WHAT YOU ARE ASKED TO DO: Within the listing below, how many lines hold the string "chains"? Only the number should be given.

PROVIDED RECORDS:
########################################

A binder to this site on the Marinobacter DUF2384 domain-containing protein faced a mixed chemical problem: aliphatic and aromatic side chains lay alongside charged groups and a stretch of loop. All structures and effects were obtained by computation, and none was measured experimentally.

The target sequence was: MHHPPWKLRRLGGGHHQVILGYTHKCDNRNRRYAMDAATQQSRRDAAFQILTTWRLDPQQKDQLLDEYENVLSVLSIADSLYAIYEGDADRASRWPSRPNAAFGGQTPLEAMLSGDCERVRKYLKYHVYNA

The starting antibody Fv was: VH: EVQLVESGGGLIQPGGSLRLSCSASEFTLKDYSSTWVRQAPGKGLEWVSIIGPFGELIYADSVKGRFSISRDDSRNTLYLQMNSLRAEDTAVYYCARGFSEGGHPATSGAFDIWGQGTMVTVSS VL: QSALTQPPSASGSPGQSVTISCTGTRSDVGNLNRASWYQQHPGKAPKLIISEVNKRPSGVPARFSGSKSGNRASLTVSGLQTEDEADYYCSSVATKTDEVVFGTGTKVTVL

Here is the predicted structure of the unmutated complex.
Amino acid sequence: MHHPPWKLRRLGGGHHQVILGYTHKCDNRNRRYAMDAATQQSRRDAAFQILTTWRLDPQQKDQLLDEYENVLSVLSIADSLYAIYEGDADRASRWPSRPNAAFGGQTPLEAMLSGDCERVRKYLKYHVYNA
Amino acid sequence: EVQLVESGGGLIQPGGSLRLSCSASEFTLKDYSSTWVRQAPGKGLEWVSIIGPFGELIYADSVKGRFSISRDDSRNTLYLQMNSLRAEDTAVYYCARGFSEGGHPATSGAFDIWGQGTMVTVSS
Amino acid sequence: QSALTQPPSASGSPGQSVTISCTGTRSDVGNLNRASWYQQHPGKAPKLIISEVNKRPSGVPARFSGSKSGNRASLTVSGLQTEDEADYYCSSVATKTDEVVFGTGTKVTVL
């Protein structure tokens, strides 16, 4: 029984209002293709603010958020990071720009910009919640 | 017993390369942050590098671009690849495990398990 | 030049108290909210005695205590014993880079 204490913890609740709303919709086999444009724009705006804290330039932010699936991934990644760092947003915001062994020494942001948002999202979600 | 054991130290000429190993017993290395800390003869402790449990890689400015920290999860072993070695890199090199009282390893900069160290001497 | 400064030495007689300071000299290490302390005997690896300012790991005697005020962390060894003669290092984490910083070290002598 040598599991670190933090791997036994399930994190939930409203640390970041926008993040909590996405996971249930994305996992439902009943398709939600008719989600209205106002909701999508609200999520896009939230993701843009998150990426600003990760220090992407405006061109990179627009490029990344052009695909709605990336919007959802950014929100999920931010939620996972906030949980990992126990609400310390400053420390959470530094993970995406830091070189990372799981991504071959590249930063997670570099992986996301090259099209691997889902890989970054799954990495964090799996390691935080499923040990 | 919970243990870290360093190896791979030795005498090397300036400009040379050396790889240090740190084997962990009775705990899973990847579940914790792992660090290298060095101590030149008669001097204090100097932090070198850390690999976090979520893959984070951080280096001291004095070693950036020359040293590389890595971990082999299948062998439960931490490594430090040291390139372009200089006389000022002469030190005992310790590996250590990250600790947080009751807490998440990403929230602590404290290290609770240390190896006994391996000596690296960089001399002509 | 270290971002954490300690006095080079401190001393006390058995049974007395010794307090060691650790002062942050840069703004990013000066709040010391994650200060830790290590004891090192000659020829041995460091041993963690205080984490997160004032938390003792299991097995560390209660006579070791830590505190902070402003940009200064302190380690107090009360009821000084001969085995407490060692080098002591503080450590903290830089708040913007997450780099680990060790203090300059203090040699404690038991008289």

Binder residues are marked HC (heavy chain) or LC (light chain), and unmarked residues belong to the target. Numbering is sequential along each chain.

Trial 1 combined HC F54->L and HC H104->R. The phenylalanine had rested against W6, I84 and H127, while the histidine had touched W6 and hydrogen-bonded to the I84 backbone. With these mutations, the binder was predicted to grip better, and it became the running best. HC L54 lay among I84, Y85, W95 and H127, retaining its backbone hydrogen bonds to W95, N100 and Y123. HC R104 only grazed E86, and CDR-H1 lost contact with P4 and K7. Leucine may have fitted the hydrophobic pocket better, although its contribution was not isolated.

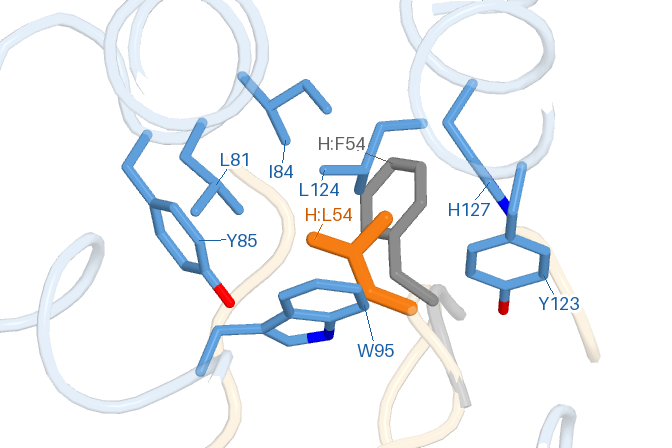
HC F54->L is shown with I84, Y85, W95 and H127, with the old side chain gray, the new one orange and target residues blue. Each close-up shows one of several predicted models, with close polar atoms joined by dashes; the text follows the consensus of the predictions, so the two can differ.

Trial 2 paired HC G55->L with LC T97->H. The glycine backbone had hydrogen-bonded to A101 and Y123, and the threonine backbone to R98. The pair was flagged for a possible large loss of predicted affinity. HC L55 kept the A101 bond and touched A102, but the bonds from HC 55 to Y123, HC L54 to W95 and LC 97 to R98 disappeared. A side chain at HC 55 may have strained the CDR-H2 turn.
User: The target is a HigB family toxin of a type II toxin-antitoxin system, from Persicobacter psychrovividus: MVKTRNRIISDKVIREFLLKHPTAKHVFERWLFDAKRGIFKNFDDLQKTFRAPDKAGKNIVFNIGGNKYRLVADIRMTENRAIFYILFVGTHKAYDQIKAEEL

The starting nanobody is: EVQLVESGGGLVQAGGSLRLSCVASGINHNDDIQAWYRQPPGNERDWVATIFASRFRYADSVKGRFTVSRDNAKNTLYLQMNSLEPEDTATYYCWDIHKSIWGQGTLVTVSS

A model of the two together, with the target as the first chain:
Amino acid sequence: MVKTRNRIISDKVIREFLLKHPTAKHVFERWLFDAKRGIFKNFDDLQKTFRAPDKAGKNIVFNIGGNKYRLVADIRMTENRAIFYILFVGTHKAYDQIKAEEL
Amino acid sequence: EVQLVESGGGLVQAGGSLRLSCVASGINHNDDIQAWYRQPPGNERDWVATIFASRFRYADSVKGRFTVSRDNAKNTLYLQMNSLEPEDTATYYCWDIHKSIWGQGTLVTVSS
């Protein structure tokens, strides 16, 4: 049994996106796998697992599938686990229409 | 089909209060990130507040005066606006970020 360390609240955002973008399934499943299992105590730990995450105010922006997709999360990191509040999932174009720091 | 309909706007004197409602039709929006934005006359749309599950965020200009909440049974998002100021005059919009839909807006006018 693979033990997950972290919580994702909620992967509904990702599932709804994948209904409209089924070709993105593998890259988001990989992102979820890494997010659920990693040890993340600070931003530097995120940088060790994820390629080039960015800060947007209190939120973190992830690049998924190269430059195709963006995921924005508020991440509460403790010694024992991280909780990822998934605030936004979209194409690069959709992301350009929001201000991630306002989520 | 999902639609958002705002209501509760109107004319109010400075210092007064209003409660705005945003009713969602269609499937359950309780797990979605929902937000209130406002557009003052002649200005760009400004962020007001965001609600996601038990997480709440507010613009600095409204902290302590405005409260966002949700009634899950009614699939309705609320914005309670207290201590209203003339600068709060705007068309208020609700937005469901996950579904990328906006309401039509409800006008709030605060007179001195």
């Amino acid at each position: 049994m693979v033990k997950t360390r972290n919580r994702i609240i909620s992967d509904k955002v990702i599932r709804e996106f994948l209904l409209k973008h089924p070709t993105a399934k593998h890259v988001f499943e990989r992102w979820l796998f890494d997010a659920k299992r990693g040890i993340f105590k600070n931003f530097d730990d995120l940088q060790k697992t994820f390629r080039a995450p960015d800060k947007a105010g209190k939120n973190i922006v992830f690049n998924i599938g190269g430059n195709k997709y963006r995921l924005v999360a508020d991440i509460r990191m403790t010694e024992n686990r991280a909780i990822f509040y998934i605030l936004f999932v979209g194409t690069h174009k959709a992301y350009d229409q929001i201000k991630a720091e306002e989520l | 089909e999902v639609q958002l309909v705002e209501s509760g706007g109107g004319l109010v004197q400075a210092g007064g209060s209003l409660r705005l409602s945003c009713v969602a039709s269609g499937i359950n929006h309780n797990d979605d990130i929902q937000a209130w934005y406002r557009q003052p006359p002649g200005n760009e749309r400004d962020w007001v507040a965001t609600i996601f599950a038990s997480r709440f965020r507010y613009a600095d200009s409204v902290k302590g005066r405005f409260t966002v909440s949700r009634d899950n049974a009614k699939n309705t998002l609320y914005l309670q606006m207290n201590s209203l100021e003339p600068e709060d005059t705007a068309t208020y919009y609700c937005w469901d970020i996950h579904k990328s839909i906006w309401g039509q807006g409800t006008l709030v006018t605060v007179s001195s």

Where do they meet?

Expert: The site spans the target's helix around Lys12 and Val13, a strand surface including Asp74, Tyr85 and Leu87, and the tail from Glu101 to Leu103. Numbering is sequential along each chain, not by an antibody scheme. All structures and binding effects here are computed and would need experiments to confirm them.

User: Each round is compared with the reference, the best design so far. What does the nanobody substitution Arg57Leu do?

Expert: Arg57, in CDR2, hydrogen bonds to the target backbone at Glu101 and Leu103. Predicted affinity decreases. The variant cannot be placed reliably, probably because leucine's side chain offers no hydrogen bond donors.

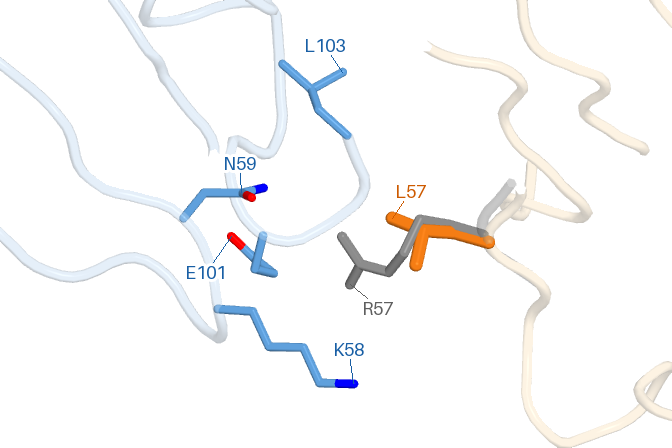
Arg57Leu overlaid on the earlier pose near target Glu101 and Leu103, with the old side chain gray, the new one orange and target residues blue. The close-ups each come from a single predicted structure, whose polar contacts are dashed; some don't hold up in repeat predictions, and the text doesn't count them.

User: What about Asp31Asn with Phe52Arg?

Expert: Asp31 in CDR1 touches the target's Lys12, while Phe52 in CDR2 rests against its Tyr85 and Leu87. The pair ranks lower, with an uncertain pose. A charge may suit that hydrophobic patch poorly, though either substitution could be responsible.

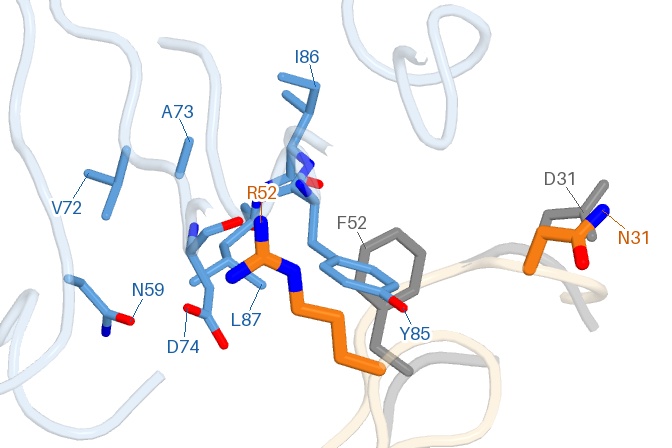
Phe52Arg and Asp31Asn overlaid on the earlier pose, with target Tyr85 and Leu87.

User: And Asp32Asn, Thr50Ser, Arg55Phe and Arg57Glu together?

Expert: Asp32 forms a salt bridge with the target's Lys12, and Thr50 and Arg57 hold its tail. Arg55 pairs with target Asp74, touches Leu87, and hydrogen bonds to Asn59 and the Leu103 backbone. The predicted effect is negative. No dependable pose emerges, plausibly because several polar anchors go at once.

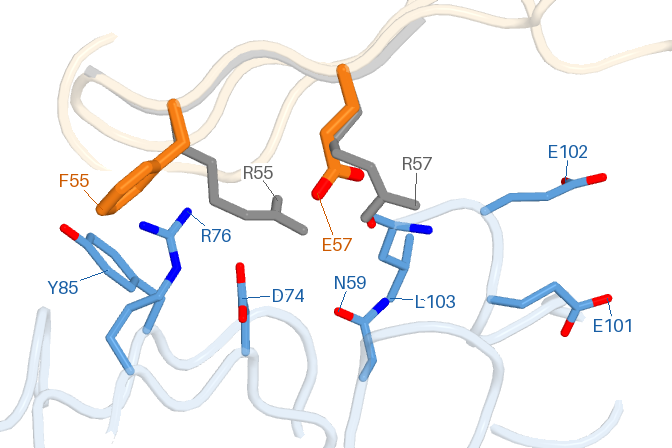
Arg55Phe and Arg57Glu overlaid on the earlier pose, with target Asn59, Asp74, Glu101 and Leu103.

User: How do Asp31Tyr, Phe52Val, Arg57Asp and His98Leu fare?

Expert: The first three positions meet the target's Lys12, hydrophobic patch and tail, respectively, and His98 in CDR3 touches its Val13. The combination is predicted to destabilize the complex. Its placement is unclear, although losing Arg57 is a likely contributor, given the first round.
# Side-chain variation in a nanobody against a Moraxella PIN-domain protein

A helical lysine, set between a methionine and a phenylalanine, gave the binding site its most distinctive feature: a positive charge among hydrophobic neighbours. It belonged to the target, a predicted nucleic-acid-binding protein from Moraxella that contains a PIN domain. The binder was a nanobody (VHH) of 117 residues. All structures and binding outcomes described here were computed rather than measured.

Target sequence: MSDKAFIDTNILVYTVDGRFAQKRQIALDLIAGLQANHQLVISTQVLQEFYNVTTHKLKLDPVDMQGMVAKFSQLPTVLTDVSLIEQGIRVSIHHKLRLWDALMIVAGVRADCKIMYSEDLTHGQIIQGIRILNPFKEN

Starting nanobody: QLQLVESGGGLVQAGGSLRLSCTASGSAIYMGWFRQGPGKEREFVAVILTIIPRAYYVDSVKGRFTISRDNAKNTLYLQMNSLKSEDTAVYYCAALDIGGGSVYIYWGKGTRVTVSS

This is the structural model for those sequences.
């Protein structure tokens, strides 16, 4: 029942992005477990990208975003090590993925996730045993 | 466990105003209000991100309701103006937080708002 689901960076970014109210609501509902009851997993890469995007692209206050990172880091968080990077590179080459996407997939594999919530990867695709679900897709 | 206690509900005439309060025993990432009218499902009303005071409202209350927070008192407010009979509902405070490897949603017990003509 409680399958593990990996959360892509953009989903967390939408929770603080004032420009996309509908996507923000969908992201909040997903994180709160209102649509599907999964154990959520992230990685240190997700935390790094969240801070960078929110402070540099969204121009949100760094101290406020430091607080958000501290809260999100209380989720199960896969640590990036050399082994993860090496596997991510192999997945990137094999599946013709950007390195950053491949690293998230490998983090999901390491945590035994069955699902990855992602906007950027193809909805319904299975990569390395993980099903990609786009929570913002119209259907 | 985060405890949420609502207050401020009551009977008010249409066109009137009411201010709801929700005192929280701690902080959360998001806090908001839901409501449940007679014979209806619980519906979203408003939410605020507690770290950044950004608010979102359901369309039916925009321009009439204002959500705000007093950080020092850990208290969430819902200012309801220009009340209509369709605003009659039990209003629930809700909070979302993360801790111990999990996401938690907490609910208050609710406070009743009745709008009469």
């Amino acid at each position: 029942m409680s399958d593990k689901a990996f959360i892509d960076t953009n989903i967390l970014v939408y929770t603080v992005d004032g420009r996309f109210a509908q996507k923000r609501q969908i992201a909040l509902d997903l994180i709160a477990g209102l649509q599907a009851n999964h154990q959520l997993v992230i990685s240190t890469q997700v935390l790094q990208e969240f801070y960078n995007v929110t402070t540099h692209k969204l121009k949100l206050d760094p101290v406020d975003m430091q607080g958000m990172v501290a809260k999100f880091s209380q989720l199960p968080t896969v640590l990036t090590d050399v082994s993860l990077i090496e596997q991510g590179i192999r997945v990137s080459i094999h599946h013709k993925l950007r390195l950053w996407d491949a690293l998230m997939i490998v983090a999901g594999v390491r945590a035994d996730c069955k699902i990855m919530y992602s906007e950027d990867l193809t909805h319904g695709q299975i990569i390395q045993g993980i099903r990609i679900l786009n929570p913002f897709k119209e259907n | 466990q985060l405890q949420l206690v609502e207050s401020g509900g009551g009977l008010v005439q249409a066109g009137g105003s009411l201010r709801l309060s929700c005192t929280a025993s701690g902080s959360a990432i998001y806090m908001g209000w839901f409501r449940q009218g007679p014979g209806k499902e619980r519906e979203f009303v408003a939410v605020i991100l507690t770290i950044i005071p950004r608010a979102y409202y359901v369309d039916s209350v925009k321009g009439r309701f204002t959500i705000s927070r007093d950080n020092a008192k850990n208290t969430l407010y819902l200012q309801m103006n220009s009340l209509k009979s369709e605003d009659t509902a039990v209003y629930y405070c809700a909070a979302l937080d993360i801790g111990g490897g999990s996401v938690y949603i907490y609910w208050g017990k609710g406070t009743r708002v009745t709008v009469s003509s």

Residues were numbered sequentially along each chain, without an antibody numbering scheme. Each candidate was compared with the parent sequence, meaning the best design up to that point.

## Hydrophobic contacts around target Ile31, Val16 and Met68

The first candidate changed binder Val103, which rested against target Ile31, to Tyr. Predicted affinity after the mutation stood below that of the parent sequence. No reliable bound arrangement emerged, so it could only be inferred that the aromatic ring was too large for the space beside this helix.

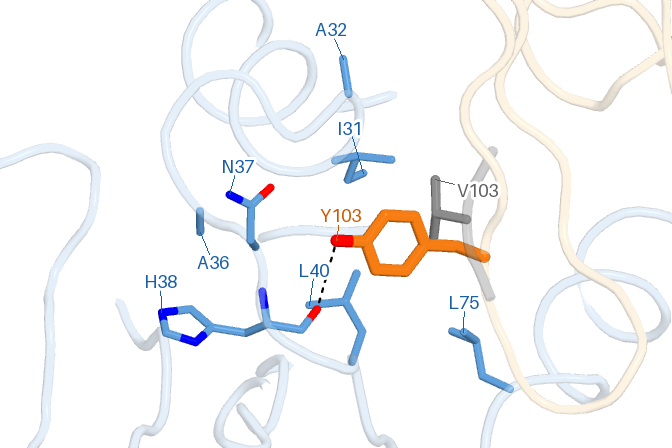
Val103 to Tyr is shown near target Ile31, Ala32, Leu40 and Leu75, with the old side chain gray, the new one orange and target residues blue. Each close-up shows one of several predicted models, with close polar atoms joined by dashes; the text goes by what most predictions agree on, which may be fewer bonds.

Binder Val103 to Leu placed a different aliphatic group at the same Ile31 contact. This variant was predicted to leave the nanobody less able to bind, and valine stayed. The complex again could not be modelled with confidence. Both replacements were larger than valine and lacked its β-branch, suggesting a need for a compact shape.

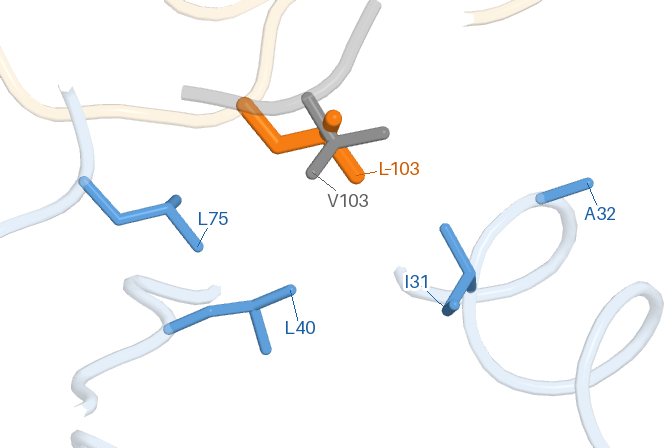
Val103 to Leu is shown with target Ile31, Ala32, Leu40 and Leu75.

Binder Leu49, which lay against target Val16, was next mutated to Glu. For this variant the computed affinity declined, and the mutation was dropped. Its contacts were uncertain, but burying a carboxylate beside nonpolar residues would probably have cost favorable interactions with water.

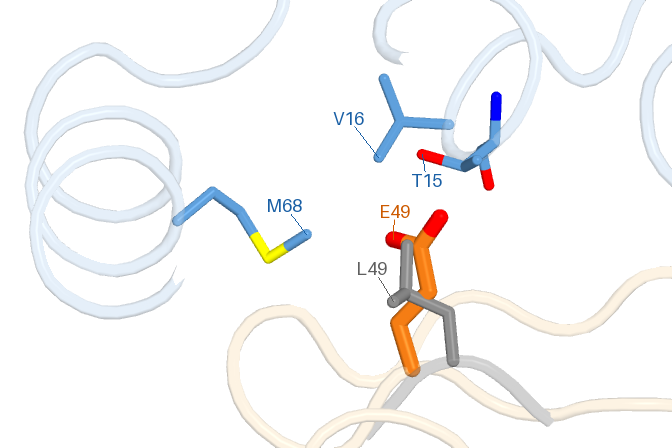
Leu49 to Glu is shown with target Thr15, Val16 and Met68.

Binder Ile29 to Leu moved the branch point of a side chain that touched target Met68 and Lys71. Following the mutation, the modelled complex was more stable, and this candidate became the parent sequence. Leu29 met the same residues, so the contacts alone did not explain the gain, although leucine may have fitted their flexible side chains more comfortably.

########################################

RESULT OF THIS EXERCISE: 2